Even worse is Connecticut’s Dick Blumenthal, rated the nation’s worst attorney general. Blumenthal was front and center in the scheme to create the Master Settlement Agreement, a nationwide tobacco deal that taxes low-income smokers to put $14 billion in the pockets of wealthy trial lawyers.
The lawyers he selected to profit from the deal included his own former law firm, a law school classmate, and the lawyer for the state’s governor, who was subsequently convicted of corruption in another matter.

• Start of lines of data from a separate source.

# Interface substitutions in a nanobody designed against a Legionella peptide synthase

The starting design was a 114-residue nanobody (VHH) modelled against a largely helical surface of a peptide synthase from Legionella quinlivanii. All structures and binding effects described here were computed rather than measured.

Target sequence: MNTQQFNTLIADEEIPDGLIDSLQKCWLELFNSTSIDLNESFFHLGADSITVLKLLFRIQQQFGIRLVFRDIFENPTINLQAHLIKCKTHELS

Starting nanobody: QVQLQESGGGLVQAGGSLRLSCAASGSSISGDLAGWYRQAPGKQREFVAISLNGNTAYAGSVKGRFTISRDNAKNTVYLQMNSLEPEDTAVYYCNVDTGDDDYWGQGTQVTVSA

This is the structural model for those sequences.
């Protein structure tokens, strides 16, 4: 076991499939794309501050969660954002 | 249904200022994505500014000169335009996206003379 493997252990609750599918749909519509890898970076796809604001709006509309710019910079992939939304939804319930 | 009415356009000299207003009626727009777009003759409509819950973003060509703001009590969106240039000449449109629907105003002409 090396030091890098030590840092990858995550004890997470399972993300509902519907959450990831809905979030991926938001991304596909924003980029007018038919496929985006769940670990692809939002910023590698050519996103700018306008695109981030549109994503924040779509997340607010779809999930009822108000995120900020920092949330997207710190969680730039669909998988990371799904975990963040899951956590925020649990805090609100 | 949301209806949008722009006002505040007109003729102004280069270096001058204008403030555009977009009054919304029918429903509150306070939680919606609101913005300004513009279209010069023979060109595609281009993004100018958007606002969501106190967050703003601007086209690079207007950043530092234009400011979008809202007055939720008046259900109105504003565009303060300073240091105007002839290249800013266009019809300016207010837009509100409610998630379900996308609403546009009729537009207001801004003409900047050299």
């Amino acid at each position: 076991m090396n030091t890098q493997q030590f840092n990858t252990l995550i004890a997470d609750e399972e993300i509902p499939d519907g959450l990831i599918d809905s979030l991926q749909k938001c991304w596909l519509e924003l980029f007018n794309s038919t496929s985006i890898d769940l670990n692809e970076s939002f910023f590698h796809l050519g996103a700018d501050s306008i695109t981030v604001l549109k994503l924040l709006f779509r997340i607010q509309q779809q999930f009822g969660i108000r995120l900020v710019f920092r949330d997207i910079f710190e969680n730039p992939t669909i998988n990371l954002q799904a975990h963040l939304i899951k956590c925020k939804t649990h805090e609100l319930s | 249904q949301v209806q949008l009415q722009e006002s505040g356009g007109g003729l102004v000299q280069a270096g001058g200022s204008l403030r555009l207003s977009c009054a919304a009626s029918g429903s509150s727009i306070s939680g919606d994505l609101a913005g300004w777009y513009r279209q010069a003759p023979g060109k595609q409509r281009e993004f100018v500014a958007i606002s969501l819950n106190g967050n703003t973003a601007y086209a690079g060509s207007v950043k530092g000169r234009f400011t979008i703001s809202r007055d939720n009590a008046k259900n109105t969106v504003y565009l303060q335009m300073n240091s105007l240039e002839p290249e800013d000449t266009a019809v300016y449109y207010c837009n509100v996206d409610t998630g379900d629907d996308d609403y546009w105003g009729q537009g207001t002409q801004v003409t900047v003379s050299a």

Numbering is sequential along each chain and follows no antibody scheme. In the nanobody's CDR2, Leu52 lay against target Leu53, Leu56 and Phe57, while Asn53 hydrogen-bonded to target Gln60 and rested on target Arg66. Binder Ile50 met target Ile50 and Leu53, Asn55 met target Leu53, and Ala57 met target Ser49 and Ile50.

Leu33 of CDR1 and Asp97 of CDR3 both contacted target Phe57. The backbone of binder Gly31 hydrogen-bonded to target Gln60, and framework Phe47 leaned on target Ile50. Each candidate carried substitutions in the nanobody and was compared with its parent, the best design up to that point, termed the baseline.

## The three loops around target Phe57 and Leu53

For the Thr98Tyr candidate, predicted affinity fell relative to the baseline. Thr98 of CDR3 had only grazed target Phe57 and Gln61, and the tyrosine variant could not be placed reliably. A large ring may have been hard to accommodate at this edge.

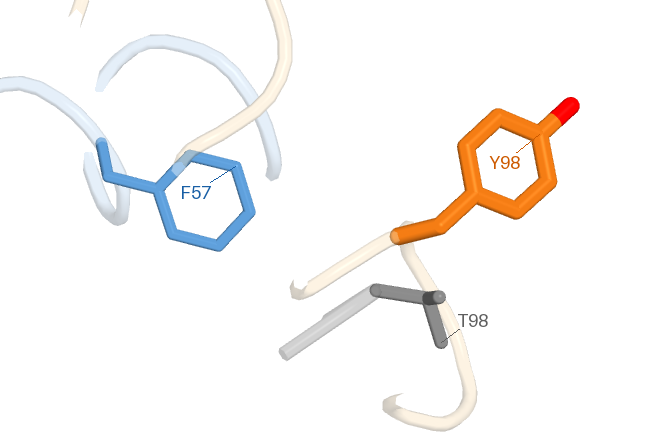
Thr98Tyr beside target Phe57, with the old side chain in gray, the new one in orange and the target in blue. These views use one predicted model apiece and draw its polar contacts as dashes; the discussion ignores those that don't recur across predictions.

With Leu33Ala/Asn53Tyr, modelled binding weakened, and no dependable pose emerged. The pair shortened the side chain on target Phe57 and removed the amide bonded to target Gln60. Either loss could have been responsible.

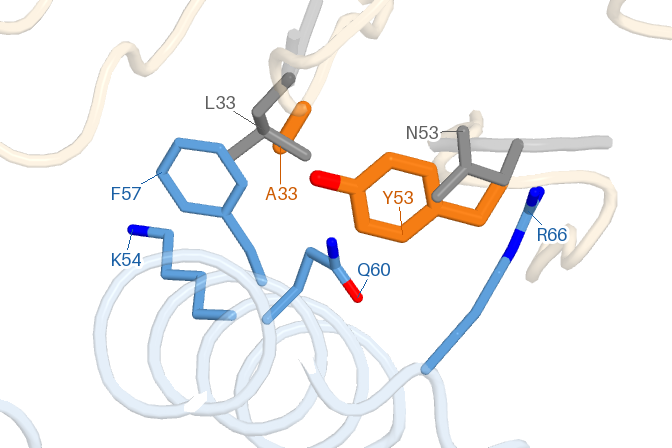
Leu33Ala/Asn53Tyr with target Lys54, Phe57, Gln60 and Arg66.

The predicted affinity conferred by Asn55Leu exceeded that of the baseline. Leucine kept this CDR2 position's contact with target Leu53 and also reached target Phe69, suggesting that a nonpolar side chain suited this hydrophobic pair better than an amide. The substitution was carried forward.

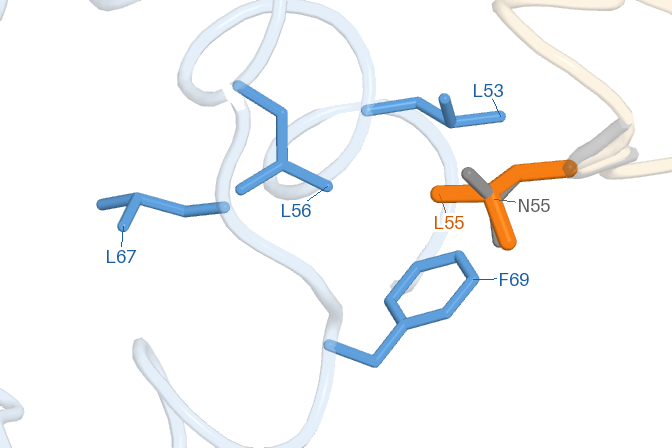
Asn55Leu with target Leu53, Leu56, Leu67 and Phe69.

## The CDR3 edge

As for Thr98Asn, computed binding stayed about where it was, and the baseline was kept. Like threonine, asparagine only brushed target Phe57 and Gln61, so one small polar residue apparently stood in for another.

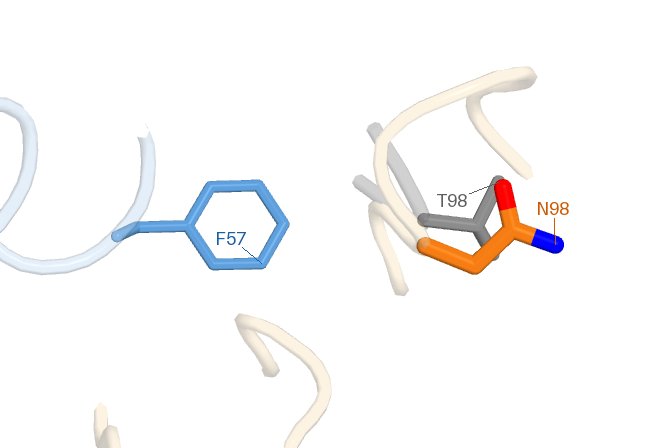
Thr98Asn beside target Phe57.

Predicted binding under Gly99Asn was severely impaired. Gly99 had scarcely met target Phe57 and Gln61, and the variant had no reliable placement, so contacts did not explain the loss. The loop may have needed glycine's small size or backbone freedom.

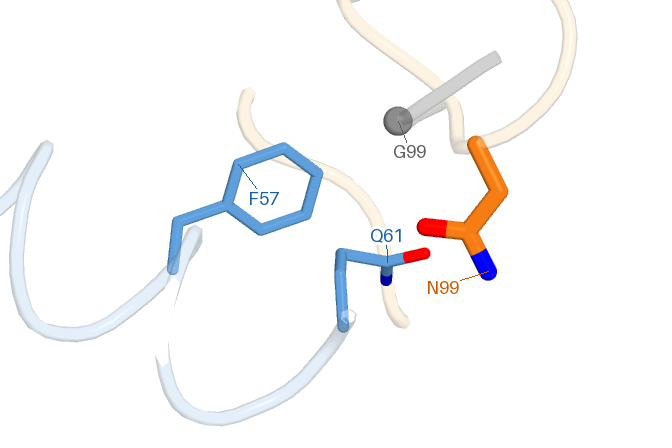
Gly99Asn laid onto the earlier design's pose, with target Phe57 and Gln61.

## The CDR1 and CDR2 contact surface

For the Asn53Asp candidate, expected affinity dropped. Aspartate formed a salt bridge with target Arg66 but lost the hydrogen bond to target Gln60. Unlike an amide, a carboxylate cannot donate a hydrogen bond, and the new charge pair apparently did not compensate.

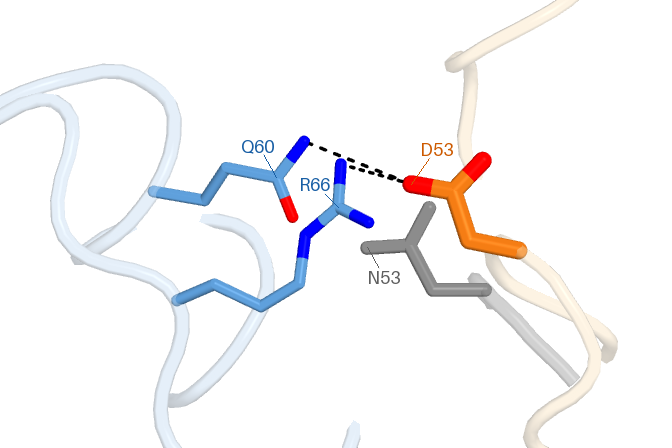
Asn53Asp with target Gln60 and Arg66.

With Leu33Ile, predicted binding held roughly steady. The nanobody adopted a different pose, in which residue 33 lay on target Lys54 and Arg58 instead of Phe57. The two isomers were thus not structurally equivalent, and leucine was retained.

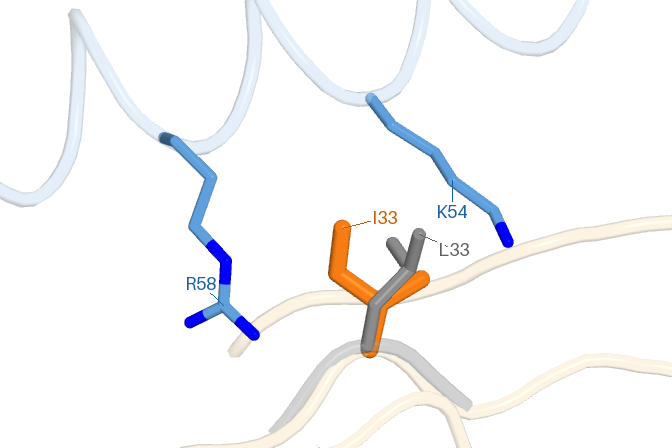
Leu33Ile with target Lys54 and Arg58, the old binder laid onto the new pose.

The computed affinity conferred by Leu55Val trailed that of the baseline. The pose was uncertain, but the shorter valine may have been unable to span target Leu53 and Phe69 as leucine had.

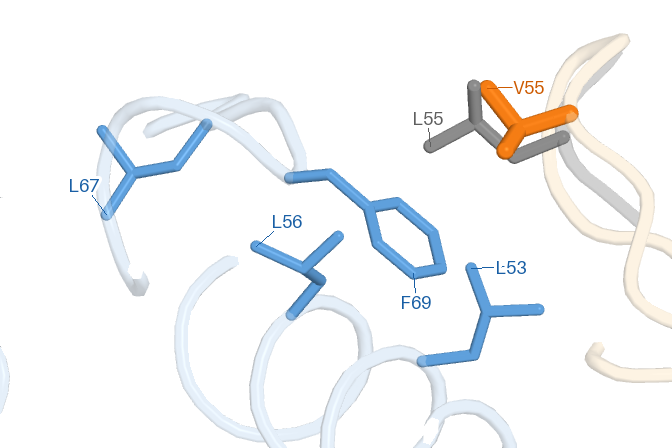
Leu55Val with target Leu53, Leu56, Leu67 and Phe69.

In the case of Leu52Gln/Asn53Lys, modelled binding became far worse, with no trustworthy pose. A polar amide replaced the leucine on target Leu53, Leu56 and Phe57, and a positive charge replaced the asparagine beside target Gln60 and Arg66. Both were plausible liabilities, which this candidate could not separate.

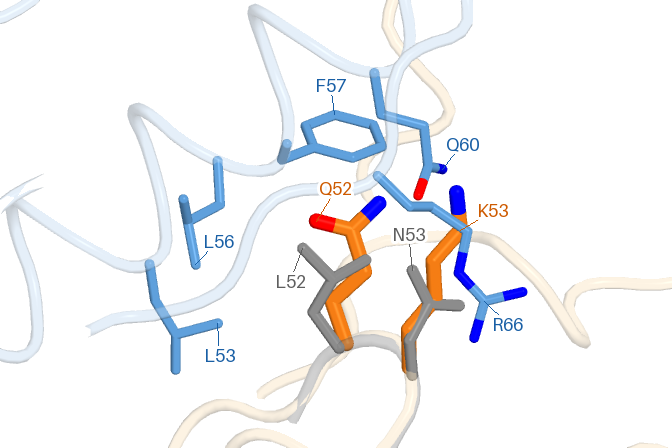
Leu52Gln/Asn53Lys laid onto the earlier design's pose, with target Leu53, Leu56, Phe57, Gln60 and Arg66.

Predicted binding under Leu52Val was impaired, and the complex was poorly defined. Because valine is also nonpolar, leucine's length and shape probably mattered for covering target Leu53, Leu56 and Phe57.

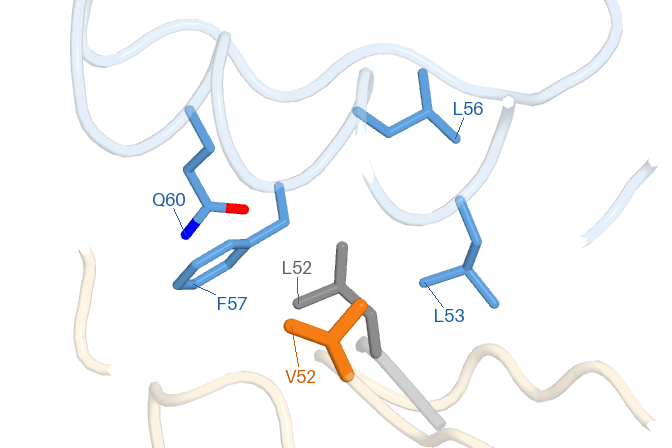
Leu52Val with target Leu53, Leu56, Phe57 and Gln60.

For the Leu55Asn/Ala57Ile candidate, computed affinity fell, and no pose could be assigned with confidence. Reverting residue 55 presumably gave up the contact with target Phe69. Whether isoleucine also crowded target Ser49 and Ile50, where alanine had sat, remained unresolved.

In return for this deal, Blumenthal and other attorneys general dropped lawsuits they had filed against the big tobacco companies in the 1990s. Those suits claimed tobacco companies lied to smokers about the dangers of smoking. But smokers — not tobacco companies — pay for the deal, which is funded by a charge on every cigarette they buy.
Blumenthal justified his suit by claiming that it would help anti-smoking programs. But in many years, Connecticut spends nothing at all on preventing smoking, while much of the money has gone into lawyers’ pockets.
The second-worst state’s attorney general was Bill Lockyer of California, who recently became state treasurer. He turned a blind eye to campaign finance violations by political allies. Yet he meddled in other states’ affairs by suing out-of-state businesses, like Pepsi, which he sued over labels used on sodas in Mexico.
Lockyer repeatedly sought to stretch the legal definition of fraud to make it easier for lawyers to bring lawsuits. An appeals court rebuked him for that, noting that under his definition, a foolish consumer could sue for fraud after ordering a Danish pastry, solely because it was not baked in Denmark.
Historically, attorneys general performed valuable services like defending state agencies against lawsuits and giving legal advice. Today, they are more likely to bring lawsuits of their own, with greed and hunger for power, not public service, seeming to be behind many of those suits.